● WHAT YOU SHOULD DO
Starting at the line with "The p.Ser100Thr substitution, with", retype each line exactly up to and including the final line of the records below.

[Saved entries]
◇ ◇ ◇

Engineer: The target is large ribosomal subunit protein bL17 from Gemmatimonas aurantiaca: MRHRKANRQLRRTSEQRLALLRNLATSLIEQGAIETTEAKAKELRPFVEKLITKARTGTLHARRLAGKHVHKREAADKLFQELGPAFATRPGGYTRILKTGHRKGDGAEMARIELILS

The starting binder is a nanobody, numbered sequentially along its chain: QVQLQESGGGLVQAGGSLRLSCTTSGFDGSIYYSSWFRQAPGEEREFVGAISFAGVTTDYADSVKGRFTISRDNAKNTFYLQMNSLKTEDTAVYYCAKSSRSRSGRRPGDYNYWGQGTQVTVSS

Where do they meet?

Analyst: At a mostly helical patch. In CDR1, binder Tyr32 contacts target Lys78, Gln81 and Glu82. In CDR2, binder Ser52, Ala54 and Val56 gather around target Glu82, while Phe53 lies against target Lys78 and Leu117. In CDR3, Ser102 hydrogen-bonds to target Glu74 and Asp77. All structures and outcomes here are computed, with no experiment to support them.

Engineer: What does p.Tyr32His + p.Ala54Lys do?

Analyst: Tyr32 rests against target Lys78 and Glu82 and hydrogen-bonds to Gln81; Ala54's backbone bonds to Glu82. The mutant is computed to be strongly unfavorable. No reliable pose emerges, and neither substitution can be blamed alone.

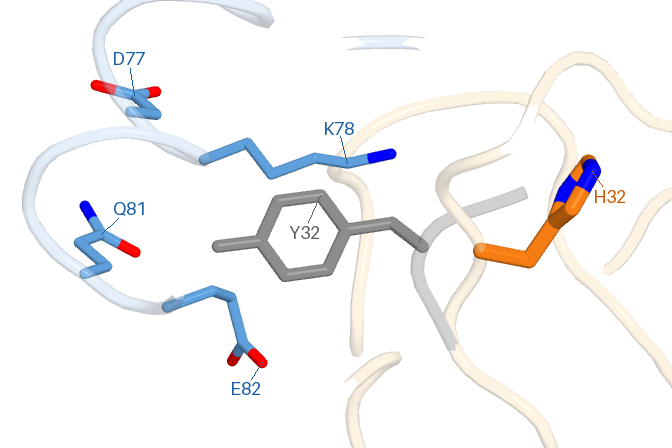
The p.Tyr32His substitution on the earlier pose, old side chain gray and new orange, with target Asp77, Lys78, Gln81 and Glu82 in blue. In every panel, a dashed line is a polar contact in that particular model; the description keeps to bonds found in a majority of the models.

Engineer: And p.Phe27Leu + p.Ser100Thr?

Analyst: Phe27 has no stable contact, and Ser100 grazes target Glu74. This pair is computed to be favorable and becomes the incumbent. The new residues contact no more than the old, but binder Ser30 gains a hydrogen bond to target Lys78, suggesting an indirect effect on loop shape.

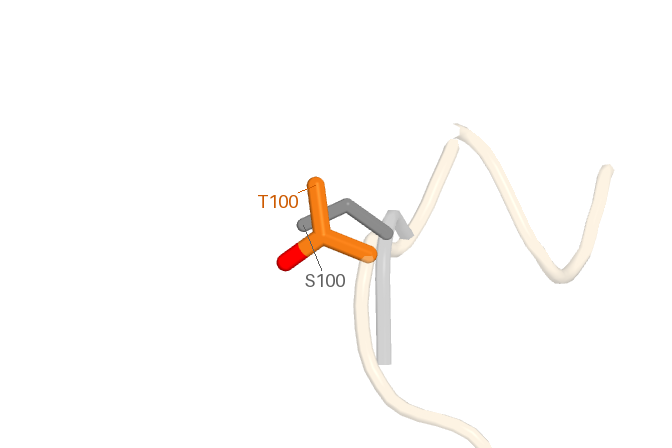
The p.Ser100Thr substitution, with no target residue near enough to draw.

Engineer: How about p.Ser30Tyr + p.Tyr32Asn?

◇ ◇ ◇

● OUTPUT OF THE EXERCISE
The p.Ser100Thr substitution, with no target residue near enough to draw.

Engineer: How about p.Ser30Tyr + p.Tyr32Asn?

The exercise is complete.